One of the major factors that shook the global economy towards the second half of 2014 was the huge slump in crude oil prices. Brent crude oil, which was trading at close to $100 per barrel during June, saw a further slump over the months. It is currently trading at less than $50 per barrel. When questioned about the future of oil prices, different views are available from different experts. The following is the chart showing the slump in Brent crude oil prices for the last year.
While some say that that oil prices would never recover at all and that the $100per barrel mark would just be a dream from now on, some others believe that oil prices might recover slowly over a period of time. One section of experts, however, is quite optimistic about oil prices and believes that prices could shoot up in another 1 year or 18 months. Though there are so many opinions available, given the current market conditions, it does look like that oil price recovery might never happen in the future. These are the following reasons why chances of oil price recovery are looking bleak:
Supply vs Demand inconsistency
One of the main problems for the reduction in oil prices is the inconsistency between demand and supply. The OPEC countries have been continuously producing crude oil in bulk. However the demand is quite less for the same. The International Energy Agency, which evaluates the supply vs. demand, has predicted that if the current rate of supply continues, supply would overshoot demand by at least 1 million barrels per day within Q1 and by 1.5million barrels per day within Q2. However, this figure is valid only if OPEC produces 30 million barrels per day as per the expectations of the International Energy Agency.
In reality, it looks like supply will be far higher from the demand because OPEC countries are currently producing close to 4.8million barrels per day more than the expected value of 30m bpd. Experts are coming up with the frightening prediction that at the current rate of production, supply will be more than demand by 2 million bpd within Q2. Hence, one can only conclude that unless production is brought down drastically, oil prices recovery would not be possible.
Oil inventory on the rise
It looks like the supply and demand imbalance will not be set right at least until 2016. Crude oil inventories in America have been bulging up by 10million barrels a week.

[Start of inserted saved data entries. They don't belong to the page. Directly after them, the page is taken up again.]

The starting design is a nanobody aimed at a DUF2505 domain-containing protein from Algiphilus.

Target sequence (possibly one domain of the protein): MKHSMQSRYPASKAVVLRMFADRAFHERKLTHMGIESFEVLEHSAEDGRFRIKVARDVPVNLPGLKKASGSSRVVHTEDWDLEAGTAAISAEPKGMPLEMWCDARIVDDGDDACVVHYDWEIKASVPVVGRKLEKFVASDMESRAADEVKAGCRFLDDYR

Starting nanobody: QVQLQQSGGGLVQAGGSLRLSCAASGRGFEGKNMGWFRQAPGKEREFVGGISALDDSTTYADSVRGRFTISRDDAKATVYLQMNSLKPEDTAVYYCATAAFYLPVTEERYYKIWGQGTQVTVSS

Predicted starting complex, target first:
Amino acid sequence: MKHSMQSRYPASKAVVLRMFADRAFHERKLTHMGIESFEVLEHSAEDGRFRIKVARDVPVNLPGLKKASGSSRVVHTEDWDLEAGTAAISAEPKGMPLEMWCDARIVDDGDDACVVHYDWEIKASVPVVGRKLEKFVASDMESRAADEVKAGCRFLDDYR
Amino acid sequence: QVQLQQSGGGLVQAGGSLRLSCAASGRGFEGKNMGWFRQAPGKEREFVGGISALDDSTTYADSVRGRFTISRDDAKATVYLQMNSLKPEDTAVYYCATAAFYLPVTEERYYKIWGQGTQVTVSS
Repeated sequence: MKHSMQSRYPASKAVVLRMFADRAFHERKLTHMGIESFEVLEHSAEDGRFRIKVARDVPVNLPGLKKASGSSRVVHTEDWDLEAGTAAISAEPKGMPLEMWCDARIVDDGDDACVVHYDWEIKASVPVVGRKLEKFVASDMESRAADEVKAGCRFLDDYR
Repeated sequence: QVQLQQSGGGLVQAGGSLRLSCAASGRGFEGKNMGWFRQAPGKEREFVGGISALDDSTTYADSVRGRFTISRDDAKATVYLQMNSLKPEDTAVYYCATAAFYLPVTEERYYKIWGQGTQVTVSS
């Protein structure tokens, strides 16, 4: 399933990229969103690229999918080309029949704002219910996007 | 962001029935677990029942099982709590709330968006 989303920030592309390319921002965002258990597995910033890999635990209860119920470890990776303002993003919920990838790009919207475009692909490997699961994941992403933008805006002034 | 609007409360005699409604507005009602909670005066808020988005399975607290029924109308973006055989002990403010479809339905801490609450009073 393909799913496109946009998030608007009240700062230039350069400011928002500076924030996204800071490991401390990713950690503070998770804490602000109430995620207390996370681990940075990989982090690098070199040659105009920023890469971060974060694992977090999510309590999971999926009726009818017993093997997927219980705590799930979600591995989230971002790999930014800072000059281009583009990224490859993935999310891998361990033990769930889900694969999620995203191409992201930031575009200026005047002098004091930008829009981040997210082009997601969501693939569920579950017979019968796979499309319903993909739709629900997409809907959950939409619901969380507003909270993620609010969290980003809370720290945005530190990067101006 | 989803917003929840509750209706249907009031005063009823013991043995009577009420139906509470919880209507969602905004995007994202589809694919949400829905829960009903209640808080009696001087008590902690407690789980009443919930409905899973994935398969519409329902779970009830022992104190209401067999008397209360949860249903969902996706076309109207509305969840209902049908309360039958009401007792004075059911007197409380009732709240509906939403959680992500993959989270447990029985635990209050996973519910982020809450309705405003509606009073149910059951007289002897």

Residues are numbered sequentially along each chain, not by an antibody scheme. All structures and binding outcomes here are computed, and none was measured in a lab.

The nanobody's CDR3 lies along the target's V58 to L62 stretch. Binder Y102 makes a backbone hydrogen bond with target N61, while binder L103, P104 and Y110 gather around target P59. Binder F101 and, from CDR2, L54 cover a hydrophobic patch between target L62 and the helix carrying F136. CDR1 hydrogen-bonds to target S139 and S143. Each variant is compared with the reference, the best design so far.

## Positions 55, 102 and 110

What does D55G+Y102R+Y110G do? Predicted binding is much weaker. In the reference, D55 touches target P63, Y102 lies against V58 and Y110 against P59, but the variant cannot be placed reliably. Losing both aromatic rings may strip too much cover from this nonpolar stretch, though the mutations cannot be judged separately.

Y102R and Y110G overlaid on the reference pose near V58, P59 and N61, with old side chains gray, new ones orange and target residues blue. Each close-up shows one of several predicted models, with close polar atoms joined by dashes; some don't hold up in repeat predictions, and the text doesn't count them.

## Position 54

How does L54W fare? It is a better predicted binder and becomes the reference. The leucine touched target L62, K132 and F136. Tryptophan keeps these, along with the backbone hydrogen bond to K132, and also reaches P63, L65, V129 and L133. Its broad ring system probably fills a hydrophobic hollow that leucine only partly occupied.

It is expected that the storage units will overshoot their capacity very soon at this rate. As per recent data, inventories of US petroleum and commercial crude oil had reached 60% and 75% respectively of their storage capacity. As production is expected to be on its peak at least till Q3, huge tankers are being bought by refiners to store excessive crude oil. They will then sell off this after Q3 or Q2, when demand slightly picks up, at a higher rate, thereby earning a profit for them.
External factors
There are also lots of market factors that are affecting the prices of crude oil prices. One of these is the low performance of China’s economy. As of 2013, China consumed most crude oil in the world was the second largest importer of liquid fuels. If consumption continues at this rate, China will be well on its way to consume a whopping 3 million barrels per day in 2020 and will contribute to 25% of the global demand. While China’s consumption is alright for the crude oil industry, the fact that its economy reported its lowest growth in the last 25 years is indeed a cause of concern. It is widely expected that a fall in economy of the largest consumer will definitely impact the crude oil prices to a great extent for 2015 as well.
Conclusion
From the above factors, it is evident that the recovery of oil prices is dependent on various factors. For per barrel price to touch the magic figure of $100 again, it requires a holistic change in the global economy, which looks highly challenging as of now. It is not impossible though for a turnaround of oil prices; however it will definitely take at least 2 to 3 years for achieving a balance between demand and supply which might then instigate rise in prices. Till such time the Oil Cos like British Petroleum (BP, Financial), Conoco Phillips (COP, Financial), Exxon Mobile (XOM), Linn Energy (LINE) and the likes will have to take the beating and the investors in the oil sector will have to patiently for longer period of time before they can square their positions in the sector.